Требования, предъявляемые к советскому ученому — это, прежде всего, его ответственность за каждый, им выдвигаемый тезис, это полная четкость концепции. Эткинд же строит свое заключительное обобщение на случайных, вырванных наудачу фактах, находящихся где-то за пределами его работы, на материале, которым он в достаточной степени не владеет. Этот вывод автора заслуживает резкого осуждения. Пусть он вообще задумается о вреде скороспелых умозаключений.

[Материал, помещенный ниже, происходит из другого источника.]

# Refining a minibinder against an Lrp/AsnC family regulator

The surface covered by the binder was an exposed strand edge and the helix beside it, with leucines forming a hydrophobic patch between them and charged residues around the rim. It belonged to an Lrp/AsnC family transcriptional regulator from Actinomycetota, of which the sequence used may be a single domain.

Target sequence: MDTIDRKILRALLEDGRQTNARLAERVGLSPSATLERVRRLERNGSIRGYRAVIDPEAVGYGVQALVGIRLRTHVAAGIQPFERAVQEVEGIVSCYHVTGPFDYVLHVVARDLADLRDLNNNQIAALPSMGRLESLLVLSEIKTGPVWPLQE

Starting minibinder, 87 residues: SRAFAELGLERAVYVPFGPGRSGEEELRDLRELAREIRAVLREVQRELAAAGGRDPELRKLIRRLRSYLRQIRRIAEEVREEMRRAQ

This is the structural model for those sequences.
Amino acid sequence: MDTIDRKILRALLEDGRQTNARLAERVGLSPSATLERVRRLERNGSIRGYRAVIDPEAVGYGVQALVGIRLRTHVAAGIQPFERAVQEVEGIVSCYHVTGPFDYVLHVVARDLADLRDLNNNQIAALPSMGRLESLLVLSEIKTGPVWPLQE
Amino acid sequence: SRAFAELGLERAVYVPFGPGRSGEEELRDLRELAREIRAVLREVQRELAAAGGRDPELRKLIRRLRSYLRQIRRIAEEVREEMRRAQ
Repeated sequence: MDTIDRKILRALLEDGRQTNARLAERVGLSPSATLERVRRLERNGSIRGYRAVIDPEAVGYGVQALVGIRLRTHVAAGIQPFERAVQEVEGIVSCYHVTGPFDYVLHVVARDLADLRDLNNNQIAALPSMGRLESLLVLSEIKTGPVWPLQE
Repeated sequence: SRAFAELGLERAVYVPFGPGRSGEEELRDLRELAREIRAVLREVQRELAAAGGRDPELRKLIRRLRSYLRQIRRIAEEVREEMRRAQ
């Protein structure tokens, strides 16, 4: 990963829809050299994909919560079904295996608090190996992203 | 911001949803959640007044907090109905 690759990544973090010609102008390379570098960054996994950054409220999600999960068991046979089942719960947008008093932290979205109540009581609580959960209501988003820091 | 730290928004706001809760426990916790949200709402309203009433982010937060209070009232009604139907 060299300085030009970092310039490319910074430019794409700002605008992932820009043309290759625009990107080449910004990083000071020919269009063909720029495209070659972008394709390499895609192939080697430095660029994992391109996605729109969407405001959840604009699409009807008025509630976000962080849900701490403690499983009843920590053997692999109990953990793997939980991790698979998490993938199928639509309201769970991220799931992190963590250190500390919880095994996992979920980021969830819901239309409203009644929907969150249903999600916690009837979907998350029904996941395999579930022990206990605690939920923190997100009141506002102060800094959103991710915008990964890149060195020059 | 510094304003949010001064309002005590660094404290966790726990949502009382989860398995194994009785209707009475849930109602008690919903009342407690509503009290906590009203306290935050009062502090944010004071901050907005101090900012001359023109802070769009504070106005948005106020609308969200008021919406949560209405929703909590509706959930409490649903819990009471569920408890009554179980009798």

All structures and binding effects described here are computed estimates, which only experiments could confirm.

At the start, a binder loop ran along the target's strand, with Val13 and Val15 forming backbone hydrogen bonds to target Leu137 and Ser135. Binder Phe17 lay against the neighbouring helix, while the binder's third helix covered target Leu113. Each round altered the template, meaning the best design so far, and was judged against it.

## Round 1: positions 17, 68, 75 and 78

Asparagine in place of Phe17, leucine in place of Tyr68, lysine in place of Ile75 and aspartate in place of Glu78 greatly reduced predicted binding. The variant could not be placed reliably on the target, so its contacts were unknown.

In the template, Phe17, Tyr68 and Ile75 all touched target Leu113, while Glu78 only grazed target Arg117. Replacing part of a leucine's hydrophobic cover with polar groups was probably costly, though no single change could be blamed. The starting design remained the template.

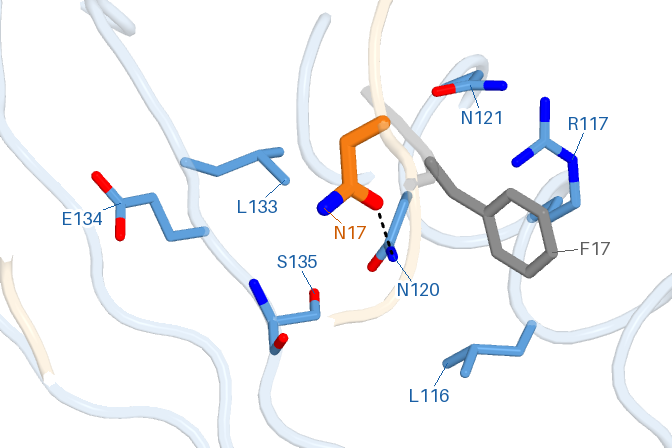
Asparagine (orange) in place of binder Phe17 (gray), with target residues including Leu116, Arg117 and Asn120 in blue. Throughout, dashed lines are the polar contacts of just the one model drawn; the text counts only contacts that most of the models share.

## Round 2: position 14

(Да, А.Н. Шишкина — человек благородный и честный. Понимает ли она, что говорит неправду? Понимает. Но во время проработок задача вовсе не в выяснении истины. Нужно так построить выступление, чтобы оно было беспощадно-партийным по отношению к автору статьи, но, в то же время, чтобы и он, автор, не пострадал. Автора нужно заклеймить, таким образом удовлетворив обком, но его же нужно спасти от того же обкома. Лучше всего это удастся, если показать, что «фраза» — случайность, противоречащая всему тексту статьи, что она — следствие аполитичности автора, его чрезмерной учености, пусть даже его глупости. Так мы живем: нас волнует не открытие истины, а тактический ход).

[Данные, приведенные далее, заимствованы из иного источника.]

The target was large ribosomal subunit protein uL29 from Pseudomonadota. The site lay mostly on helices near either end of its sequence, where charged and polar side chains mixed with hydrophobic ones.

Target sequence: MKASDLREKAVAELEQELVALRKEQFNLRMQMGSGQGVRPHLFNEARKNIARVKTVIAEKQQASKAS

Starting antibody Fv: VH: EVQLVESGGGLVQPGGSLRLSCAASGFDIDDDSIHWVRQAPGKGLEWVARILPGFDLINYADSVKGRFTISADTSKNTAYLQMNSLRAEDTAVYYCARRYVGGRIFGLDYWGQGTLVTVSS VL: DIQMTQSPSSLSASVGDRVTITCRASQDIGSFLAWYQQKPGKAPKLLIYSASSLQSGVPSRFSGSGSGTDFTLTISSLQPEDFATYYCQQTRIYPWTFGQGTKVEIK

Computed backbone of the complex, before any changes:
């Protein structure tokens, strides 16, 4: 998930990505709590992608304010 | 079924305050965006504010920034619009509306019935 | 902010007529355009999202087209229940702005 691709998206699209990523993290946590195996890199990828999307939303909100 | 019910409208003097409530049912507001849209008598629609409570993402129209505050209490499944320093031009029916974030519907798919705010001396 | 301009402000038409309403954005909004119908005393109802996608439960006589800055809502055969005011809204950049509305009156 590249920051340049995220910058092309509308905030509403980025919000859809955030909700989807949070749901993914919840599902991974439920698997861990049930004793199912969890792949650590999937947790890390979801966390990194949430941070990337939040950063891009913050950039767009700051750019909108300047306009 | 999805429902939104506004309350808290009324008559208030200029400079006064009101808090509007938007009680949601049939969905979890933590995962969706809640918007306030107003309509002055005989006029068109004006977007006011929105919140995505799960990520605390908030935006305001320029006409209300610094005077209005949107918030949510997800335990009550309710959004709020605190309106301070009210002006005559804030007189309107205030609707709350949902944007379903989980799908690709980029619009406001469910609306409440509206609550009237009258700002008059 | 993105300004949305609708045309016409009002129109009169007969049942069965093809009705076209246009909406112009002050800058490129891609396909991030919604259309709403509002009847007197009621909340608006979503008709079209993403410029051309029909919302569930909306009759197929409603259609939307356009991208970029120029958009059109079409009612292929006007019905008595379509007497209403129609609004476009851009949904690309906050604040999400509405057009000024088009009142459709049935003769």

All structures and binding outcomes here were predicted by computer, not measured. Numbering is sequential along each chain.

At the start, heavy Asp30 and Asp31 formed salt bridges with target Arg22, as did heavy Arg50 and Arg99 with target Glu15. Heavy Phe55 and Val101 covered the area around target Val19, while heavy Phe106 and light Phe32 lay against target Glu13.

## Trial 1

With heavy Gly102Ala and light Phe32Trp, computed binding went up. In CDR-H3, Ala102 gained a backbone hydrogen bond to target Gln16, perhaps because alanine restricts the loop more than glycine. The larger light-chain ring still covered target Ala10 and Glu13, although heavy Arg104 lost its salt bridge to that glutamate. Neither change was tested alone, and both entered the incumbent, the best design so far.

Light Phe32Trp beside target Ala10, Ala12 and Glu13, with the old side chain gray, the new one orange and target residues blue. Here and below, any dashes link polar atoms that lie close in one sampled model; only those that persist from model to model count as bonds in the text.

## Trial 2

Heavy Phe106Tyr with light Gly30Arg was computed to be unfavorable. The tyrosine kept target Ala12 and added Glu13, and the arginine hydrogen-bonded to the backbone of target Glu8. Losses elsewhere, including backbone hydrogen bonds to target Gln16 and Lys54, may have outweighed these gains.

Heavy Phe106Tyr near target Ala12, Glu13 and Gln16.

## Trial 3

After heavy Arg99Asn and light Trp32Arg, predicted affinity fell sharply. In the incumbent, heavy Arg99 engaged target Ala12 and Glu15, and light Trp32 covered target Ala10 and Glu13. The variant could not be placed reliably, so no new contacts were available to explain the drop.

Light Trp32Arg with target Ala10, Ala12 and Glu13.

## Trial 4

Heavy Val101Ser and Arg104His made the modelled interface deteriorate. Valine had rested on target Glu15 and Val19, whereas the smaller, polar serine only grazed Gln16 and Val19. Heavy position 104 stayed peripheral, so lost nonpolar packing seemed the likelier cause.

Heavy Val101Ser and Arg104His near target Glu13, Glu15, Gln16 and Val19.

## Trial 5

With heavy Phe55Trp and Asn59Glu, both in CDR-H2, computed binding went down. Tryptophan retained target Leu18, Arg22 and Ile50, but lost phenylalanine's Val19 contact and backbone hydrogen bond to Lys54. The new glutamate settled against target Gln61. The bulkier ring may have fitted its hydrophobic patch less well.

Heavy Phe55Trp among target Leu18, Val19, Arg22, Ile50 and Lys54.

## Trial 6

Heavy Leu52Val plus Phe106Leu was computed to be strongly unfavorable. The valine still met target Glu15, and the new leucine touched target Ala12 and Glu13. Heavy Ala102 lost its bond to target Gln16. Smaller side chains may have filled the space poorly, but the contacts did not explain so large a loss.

Вторым выступал профессор Борис Федорович Егоров, заведующий кафедрой русской литературы; его положение осложнялось тем, что он — член редколлегии «Библиотеки поэта», а с другой стороны, по институтский должности тоже обязан выступать и прорабатывать. Но он тоже не умел и не хотел. Егоров поспешно согласился со всем сказанным, назвал «фразу» — «политически безответственной и легкомысленной», — сказал, что возникла она из желания автора объяснить взлет переводческого искусства в советскую эпоху (то-есть, выходит, из лучших патриотических побуждений!), но что объяснить этот факт можно было иначе — общей высокой культурой перевода в России; без этого порочного вывода статья не только могла бы обойтись, но и сильно выиграла бы. Кончил он рассуждением о том, каким уроком вся эта печальная история послужит для всех, и прежде всего для членов редколлегии. Надо во-время останавливать статьи, содержащие ошибки, во-время обращать внимание… «Библиотека поэта» создана Горьким… Коллективное руководство… общая ответственность…

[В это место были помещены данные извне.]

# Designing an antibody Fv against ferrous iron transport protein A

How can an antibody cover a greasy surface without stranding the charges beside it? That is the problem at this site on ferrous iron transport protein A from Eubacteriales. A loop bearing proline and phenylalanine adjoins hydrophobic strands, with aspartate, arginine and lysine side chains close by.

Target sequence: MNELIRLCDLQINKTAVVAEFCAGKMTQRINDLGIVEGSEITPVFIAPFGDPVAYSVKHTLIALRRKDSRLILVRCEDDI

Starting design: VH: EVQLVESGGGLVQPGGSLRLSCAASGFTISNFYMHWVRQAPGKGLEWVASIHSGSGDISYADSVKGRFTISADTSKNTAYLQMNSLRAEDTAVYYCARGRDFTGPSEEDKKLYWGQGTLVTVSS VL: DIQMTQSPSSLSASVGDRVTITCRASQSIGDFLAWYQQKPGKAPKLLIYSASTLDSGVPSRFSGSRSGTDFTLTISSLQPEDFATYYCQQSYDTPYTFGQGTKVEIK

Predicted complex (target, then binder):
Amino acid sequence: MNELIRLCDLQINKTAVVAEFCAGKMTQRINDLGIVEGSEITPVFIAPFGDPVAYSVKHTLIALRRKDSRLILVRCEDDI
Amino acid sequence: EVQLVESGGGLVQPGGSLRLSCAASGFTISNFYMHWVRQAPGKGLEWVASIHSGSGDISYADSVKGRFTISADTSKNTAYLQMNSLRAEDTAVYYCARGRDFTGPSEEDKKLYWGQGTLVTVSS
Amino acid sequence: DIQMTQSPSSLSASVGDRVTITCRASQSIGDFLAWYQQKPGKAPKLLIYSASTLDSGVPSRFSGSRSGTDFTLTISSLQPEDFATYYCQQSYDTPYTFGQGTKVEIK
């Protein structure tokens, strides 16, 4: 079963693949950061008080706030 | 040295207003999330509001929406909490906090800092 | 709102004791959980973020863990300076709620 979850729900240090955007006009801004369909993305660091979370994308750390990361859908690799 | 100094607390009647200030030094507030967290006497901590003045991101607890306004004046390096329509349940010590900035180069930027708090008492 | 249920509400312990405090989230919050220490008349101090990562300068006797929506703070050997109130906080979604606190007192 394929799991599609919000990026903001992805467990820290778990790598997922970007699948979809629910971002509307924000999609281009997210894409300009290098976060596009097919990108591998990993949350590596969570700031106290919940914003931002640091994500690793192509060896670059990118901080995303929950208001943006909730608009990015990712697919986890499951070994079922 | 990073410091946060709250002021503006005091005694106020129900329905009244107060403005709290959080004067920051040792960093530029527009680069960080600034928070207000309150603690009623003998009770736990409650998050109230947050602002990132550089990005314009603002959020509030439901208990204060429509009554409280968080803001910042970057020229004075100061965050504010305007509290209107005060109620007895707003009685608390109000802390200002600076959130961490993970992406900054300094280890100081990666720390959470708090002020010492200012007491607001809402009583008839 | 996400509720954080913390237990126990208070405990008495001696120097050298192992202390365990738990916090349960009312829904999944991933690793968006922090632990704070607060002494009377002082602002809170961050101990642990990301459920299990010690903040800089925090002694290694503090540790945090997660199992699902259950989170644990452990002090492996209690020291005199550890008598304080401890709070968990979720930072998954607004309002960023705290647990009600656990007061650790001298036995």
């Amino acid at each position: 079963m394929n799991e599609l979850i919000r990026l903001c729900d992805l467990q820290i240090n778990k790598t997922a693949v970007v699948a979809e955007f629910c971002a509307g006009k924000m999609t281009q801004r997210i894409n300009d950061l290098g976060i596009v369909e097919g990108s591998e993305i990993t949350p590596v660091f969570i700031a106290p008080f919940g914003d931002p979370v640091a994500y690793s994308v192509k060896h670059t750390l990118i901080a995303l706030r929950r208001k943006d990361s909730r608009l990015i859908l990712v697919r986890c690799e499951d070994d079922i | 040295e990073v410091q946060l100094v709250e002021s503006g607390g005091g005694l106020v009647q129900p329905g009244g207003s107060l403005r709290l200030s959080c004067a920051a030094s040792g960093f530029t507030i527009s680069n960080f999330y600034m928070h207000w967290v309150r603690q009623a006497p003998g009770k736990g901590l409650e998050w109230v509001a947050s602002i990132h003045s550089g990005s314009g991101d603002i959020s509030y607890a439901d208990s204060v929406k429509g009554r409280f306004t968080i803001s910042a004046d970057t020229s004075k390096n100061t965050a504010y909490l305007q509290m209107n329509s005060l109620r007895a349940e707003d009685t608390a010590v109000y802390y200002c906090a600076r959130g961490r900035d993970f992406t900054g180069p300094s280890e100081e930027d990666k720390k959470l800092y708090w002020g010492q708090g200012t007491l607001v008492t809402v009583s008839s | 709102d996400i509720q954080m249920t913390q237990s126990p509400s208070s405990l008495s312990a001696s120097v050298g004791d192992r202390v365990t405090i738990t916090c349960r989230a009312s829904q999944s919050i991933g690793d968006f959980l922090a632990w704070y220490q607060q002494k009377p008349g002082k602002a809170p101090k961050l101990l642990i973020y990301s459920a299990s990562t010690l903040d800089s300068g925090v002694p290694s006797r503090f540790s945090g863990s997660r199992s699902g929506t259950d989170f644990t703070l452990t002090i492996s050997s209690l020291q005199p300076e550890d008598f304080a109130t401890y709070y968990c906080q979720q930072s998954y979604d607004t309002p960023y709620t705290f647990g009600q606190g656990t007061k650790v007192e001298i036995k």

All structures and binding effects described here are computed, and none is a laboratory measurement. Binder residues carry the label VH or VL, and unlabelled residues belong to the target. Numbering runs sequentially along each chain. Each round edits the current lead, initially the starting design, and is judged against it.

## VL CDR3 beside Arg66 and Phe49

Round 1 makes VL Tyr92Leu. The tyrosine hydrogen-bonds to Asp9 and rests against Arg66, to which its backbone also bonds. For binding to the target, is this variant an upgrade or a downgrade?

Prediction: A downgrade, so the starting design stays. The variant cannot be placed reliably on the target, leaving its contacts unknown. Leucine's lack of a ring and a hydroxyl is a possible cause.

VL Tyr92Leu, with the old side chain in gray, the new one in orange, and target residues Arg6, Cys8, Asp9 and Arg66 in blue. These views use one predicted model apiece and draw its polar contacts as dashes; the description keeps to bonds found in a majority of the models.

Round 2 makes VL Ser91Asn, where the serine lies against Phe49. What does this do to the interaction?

В этих зыбких и в целом благожелательных словах потонула речь Егорова, уступившего свое место на трибуне Елене Николаевне Князьковой, заведующей кафедрой французского языка, — ей я был непосредственно подчинен. Тонная и даже в своем преклонном возрасте весьма авантажная дама, Е.Н. Князькова в политических вопросах не понимала ничего, да, впрочем, и науками не слишком увлекалась. С 1952 года она работает бок о бок с профессором Эткиндом, знает о нем много хорошего — эрудит, блестящий лектор, — но вот, оказывается, он в политике безграмотен. Как это возможно? Чем объяснить такую странность? Скорее всего тем, что в последние годы профессор Эткинд отошел от общественной жизни факультета, перестал участвовать в занятиях сети партпросвещения. Мало этого: он даже вышел из профсоюза и, перейдя в Союз писателей, совсем прекратил заниматься повышением своего идейно-теоретического уровня.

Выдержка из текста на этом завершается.